Saved entries
━━━━━━━━━━━━━━━━━━━━

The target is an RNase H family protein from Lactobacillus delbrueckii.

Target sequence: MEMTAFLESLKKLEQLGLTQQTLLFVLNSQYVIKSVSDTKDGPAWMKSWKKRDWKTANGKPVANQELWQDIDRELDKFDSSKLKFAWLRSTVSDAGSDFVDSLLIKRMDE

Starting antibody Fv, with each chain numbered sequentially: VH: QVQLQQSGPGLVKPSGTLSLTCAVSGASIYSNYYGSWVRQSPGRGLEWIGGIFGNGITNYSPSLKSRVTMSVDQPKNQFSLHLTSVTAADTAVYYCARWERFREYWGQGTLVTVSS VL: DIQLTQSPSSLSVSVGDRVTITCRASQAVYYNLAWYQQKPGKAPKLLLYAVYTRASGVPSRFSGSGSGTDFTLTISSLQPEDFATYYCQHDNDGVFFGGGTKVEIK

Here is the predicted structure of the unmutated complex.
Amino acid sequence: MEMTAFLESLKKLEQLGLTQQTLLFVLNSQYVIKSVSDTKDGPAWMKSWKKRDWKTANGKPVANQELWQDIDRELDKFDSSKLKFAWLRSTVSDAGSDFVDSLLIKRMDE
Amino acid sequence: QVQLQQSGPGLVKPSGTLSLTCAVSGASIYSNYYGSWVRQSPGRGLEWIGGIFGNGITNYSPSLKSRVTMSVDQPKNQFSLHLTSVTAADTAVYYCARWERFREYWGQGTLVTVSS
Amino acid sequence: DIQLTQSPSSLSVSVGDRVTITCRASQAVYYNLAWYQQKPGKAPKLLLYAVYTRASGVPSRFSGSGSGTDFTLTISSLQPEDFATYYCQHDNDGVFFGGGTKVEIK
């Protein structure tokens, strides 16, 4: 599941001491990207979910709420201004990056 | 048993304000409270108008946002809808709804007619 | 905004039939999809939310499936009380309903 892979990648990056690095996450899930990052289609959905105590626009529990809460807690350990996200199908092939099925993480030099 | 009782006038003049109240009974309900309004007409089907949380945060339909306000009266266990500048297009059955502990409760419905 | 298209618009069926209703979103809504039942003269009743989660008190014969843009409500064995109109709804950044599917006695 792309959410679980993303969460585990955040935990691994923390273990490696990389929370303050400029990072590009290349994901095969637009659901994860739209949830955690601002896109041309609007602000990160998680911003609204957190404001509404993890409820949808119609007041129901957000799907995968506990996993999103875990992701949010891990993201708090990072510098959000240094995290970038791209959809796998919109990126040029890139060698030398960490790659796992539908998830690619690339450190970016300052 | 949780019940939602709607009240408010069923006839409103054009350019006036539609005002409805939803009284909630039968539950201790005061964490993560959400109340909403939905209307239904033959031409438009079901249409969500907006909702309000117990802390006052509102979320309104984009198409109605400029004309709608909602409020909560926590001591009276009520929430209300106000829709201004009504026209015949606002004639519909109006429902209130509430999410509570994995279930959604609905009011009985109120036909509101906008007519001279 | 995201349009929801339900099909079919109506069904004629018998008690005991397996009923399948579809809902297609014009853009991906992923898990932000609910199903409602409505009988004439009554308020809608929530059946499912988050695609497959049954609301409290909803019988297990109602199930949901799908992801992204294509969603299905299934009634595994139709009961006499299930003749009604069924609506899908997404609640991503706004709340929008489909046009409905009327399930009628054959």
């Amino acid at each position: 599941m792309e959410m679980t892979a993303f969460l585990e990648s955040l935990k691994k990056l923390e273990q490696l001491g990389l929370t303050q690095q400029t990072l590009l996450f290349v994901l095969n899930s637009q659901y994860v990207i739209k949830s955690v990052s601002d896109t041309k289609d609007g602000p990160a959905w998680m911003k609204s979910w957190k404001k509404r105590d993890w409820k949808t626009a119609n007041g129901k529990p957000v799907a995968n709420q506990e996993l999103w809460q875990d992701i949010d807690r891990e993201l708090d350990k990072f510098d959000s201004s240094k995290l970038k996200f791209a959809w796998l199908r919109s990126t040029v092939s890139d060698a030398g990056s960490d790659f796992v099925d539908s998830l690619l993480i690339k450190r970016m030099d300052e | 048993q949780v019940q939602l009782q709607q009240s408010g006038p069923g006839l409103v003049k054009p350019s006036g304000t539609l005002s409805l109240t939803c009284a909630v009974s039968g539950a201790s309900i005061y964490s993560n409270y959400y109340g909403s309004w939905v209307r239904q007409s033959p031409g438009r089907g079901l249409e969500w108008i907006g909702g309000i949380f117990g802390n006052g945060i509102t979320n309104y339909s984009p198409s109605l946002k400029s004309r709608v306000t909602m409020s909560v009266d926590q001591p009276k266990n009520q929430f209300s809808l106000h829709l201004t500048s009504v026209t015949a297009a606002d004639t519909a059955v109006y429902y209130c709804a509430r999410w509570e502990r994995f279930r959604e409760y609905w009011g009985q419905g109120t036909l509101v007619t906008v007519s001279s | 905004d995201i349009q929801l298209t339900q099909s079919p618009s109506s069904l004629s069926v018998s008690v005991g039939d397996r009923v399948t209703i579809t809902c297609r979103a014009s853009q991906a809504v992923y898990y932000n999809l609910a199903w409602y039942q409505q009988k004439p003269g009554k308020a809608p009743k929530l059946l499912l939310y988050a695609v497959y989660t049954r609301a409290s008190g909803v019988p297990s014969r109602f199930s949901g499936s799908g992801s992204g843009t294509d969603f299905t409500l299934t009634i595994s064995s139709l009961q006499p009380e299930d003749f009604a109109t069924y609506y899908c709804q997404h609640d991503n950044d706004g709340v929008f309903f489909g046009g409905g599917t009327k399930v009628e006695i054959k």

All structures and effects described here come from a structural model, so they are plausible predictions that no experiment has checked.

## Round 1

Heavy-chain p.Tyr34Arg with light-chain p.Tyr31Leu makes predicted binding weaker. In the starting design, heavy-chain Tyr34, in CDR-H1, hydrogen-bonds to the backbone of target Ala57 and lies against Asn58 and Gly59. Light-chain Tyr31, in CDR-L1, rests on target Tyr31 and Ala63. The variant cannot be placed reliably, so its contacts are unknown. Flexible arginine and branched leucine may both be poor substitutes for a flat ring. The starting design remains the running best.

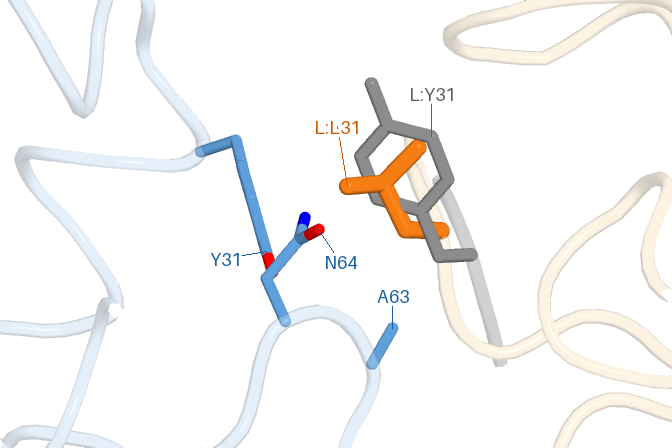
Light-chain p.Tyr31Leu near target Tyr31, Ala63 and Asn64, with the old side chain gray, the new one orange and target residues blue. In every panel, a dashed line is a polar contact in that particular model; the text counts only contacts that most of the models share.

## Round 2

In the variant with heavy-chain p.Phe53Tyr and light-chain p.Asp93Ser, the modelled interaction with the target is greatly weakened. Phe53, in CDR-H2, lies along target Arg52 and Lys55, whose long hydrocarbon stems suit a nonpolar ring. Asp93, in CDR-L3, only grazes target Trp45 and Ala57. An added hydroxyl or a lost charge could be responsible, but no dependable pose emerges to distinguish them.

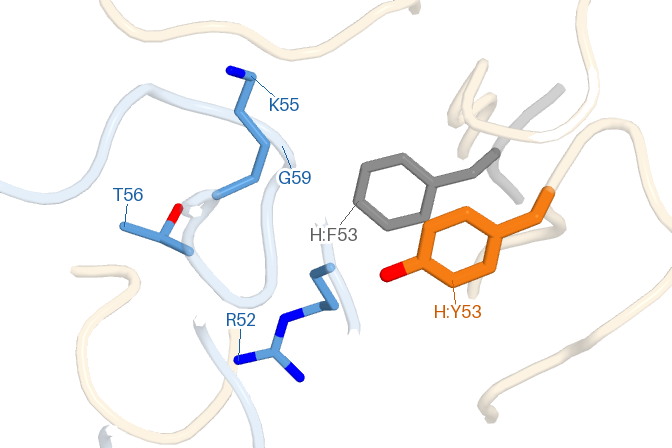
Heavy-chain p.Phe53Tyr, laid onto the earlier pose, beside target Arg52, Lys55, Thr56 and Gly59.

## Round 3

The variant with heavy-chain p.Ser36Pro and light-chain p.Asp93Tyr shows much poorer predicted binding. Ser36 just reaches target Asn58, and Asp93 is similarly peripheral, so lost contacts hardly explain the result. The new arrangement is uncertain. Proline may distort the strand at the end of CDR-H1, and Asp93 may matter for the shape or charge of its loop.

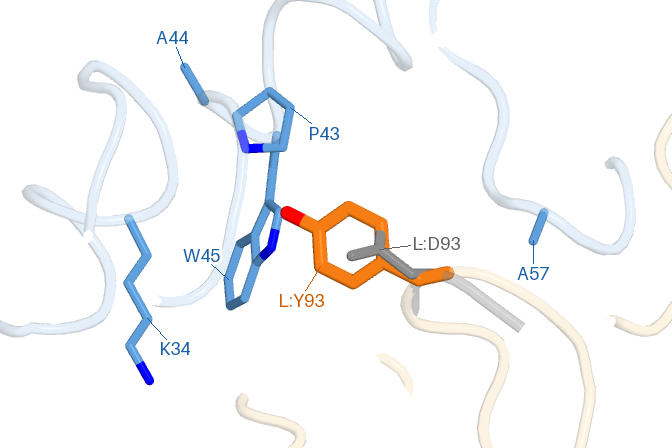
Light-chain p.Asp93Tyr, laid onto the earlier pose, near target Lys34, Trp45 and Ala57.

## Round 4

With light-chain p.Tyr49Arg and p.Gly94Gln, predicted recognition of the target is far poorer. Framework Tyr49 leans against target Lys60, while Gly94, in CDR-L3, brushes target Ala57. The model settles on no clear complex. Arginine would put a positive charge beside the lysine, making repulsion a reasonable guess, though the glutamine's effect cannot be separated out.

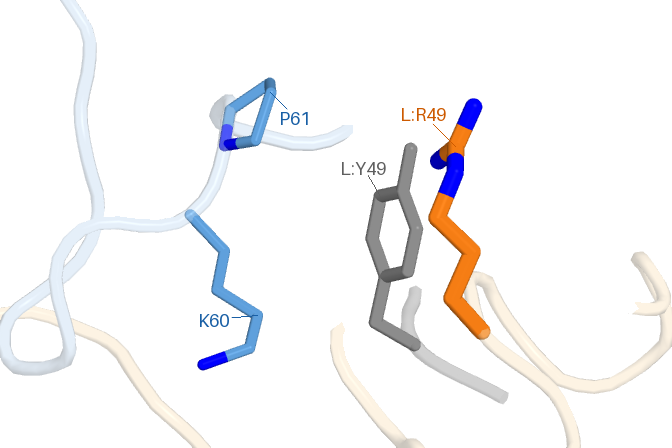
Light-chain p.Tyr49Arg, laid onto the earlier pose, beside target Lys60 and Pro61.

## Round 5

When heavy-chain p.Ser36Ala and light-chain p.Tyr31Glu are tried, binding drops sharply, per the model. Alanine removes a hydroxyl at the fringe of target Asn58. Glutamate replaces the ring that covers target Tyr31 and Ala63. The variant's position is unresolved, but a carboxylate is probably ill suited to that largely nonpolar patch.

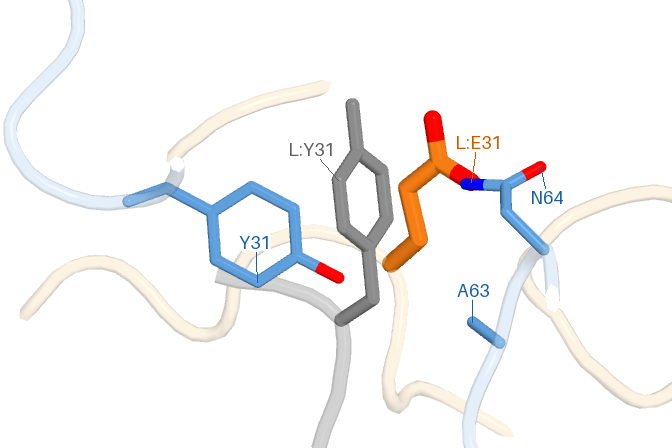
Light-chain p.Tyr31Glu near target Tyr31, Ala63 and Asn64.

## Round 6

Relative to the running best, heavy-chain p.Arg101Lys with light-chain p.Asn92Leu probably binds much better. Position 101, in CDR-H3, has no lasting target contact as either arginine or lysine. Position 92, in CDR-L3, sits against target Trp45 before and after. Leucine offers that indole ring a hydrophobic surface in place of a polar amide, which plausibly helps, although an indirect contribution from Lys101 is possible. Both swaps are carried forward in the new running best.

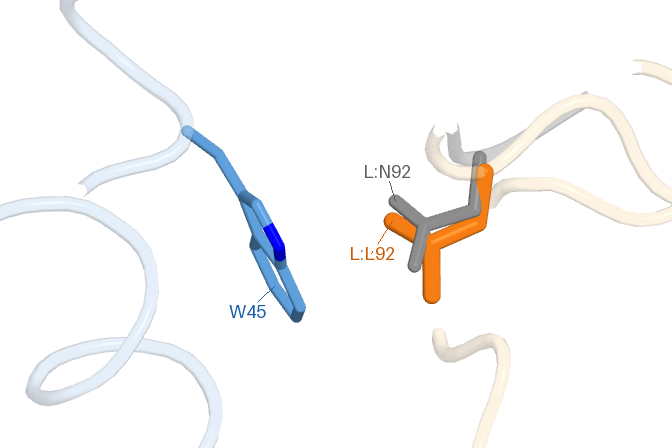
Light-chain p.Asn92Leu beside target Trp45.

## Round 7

━━━━━━━━━━━━━━━━━━━━

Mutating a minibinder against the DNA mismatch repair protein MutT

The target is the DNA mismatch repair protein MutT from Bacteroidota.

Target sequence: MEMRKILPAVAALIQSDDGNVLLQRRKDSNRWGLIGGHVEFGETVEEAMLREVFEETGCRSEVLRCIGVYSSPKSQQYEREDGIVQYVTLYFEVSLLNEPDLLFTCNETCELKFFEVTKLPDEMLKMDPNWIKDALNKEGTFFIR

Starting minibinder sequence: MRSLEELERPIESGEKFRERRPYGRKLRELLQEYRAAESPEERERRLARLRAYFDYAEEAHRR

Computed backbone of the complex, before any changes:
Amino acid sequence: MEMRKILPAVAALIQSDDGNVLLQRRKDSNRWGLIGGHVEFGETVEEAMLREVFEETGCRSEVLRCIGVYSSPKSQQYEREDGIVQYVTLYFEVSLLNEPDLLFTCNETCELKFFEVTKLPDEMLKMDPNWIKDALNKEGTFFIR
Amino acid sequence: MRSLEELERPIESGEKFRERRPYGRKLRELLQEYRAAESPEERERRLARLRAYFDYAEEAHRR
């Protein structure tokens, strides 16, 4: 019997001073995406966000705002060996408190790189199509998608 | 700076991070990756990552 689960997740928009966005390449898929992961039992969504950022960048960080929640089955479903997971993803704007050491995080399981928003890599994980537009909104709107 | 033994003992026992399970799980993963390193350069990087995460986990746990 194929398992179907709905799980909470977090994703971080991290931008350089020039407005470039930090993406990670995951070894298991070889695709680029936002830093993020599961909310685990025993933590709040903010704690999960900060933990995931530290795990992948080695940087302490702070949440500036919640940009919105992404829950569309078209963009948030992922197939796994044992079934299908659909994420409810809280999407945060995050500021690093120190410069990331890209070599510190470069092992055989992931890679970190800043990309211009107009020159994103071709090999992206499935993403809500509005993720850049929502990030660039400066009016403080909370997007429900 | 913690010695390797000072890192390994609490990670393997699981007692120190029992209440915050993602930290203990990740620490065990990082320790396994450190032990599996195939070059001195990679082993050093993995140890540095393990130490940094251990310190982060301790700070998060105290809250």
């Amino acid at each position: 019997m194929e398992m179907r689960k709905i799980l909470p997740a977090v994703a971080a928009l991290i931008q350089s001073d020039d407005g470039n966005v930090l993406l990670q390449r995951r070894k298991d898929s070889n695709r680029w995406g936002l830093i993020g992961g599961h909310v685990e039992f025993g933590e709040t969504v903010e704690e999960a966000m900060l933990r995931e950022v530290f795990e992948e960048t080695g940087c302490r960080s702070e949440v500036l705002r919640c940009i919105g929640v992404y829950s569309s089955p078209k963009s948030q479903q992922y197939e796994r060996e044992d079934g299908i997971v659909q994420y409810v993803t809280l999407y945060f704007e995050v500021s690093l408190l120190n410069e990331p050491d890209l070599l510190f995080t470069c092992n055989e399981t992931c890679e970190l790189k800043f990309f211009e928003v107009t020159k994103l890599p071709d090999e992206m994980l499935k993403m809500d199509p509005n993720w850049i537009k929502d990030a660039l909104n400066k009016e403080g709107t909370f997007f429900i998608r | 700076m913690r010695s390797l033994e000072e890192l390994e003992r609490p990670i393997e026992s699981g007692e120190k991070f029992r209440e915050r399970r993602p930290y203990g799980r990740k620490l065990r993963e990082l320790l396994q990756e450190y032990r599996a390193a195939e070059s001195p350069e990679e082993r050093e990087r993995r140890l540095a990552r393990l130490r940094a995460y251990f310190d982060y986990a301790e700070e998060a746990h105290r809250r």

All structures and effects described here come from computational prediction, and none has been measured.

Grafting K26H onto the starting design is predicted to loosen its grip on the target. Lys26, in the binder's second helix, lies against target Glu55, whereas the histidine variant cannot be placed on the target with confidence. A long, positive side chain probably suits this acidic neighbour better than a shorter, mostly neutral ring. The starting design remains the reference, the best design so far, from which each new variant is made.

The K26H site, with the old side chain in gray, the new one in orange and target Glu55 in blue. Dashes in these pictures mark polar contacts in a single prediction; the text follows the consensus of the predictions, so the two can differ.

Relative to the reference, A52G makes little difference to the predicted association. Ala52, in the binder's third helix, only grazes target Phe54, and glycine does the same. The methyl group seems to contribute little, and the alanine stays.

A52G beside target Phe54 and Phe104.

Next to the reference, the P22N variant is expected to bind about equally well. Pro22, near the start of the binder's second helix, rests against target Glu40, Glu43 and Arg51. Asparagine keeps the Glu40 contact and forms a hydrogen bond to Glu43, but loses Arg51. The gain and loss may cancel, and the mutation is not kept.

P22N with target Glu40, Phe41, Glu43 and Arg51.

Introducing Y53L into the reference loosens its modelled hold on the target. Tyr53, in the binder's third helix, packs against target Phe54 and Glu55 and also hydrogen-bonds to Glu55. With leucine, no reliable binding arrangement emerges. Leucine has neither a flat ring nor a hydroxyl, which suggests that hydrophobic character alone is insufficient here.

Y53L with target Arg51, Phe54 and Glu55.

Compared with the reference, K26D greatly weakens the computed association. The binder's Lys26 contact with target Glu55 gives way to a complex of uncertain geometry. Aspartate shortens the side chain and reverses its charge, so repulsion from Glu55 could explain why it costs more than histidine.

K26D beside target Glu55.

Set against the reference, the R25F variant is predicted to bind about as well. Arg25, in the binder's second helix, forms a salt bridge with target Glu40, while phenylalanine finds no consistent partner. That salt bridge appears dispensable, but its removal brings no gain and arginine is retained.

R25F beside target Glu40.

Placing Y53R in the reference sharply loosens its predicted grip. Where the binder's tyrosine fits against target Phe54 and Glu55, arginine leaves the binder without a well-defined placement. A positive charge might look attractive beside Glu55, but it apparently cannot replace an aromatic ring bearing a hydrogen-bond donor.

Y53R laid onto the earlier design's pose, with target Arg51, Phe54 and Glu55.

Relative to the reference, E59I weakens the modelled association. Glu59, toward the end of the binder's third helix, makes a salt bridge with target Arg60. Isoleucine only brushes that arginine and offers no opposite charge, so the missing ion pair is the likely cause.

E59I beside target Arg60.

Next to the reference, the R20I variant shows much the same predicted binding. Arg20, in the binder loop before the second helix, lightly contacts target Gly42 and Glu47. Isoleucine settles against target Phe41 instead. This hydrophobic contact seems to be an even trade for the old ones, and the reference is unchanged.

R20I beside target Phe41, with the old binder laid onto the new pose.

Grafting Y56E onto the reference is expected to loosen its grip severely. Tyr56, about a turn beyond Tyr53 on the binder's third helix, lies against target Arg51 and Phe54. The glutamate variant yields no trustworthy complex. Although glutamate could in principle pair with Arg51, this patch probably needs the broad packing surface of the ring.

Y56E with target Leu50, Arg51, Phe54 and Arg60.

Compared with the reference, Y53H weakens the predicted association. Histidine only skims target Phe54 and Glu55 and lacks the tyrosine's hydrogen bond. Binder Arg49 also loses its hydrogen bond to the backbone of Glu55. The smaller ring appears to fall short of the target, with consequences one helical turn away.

━━━━━━━━━━━━━━━━━━━━

*WHAT YOU NEED TO DO*:
What lines in the records above include the string "beside"? Copy each one.

*RESULT FOR THIS EXERCISE*:
Heavy-chain p.Phe53Tyr, laid onto the earlier pose, beside target Arg52, Lys55, Thr56 and Gly59.
With light-chain p.Tyr49Arg and p.Gly94Gln, predicted recognition of the target is far poorer. Framework Tyr49 leans against target Lys60, while Gly94, in CDR-L3, brushes target Ala57. The model settles on no clear complex. Arginine would put a positive charge beside the lysine, making repulsion a reasonable guess, though the glutamine's effect cannot be separated out.
Light-chain p.Tyr49Arg, laid onto the earlier pose, beside target Lys60 and Pro61.
Light-chain p.Asn92Leu beside target Trp45.
A52G beside target Phe54 and Phe104.
K26D beside target Glu55.
R25F beside target Glu40.
Placing Y53R in the reference sharply loosens its predicted grip. Where the binder's tyrosine fits against target Phe54 and Glu55, arginine leaves the binder without a well-defined placement. A positive charge might look attractive beside Glu55, but it apparently cannot replace an aromatic ring bearing a hydrogen-bond donor.
E59I beside target Arg60.
R20I beside target Phe41, with the old binder laid onto the new pose.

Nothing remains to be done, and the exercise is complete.